O trajecto de 212 km que separa Malange ao Cuango é feito em 10 cansativas e penosas horas quando, em circunstâncias normais, a viagem não duraria mais de três horas. Nesta fase do ano, o “fiscal” de obras, ou seja, as chuvas copiosas que se abatem sobre a região, trouxeram à superfície as debilidades das estradas, a má qualidade das obras, e as ravinas adormecidas ganharam corpo colocando em permanente perigo à segurança rodoviária.
O motorista da Macon, uma empresa privada de transportes rodoviários, conduz com redobradas cautelas o autocarro que nos leva em direcção ao Cuango. À aproximação aos inúmeros buracos, leva os travões a fundo, mas nem com isso consegue evitar o impacto da depressão, numa estrada traiçoeira e polvilhada de armadilhas.
Pachorrento, o autocarro percorre vagaroso, abana à sua passagem, mas as hipóteses de fugir aos buracos e “crateras” são diminutas, apesar da perícia e da precaução do condutor.
Cada quilómetro da Estrada Nacional (EN) 230 tem uma história por contar. Às vezes, dolorosa e trágica, como foi a que aconteceu com o camião que, saído de Luanda, carregado de cimento tombou na via quando o motorista tentava desviá-lo de um buracão. Em desequilíbrio, o veículo pesado cedeu ao peso e tombou para um dos lados. Felizmente, o acidente não resultou em danos humanos, mas causou inúmeros prejuízos materiais.

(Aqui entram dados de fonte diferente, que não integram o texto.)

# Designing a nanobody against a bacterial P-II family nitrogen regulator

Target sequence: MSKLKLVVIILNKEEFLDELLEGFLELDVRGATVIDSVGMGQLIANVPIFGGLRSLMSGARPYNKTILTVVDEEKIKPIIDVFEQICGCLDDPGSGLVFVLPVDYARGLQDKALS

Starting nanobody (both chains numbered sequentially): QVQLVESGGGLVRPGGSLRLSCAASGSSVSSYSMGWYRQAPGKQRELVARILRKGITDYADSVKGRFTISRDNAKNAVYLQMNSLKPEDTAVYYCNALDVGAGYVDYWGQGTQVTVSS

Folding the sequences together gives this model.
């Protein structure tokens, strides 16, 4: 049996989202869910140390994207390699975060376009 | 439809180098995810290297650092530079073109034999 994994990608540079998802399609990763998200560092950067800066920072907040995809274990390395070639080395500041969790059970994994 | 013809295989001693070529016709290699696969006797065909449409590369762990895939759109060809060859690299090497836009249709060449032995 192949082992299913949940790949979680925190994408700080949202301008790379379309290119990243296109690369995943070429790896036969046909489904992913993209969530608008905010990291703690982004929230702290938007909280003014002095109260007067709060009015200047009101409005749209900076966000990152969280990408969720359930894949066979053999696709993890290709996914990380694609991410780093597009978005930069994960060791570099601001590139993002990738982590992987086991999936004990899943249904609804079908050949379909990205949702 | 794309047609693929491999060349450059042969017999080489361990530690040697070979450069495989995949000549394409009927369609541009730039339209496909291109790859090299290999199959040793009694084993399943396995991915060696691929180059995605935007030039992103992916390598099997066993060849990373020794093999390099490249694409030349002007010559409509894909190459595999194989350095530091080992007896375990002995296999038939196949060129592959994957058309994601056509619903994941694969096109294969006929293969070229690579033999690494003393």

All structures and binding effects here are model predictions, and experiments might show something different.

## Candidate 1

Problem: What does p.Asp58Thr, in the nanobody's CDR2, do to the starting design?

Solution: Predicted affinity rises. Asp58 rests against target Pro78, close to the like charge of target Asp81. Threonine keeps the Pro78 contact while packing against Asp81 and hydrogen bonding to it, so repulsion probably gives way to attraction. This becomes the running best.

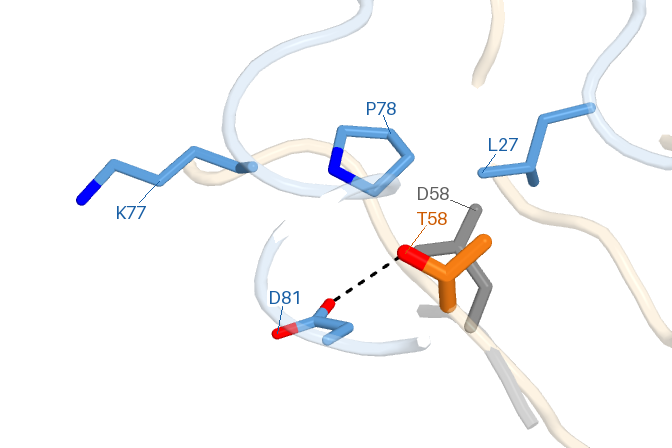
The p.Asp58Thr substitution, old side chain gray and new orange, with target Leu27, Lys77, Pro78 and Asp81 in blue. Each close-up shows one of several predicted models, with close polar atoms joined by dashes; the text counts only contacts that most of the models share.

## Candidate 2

Os automobilistas nas várias regiões das Lundas não se queixam apenas das péssimas condições das estradas, como também das cobranças ilegais feitas nos vários controlos policiais montados, onde cada viatura é obrigada a pagar 500 Kz nos “checks points”.
Armando Dinis Muachicange, responsável da Associação dos Taxistas do Cuango, é um homem visivelmente revoltado e triste. Conhece como poucos as distintas estradas da província. Chamado a comentar o estado das vias, diz à nossa reportagem que as estradas, na sua generalidade, encontram-se em péssimas condições de circulação e que, apesar dos vários apelos para a sua reparação, os órgãos do poder local pouco ou nada têm feito. Ele acredita que o abandono das vias pode estar relacionado com o facto de os responsáveis e funcionários da Administração usarem a chamada “estrada da Mina, uma via alternativa”, à qual o povo não tem acesso.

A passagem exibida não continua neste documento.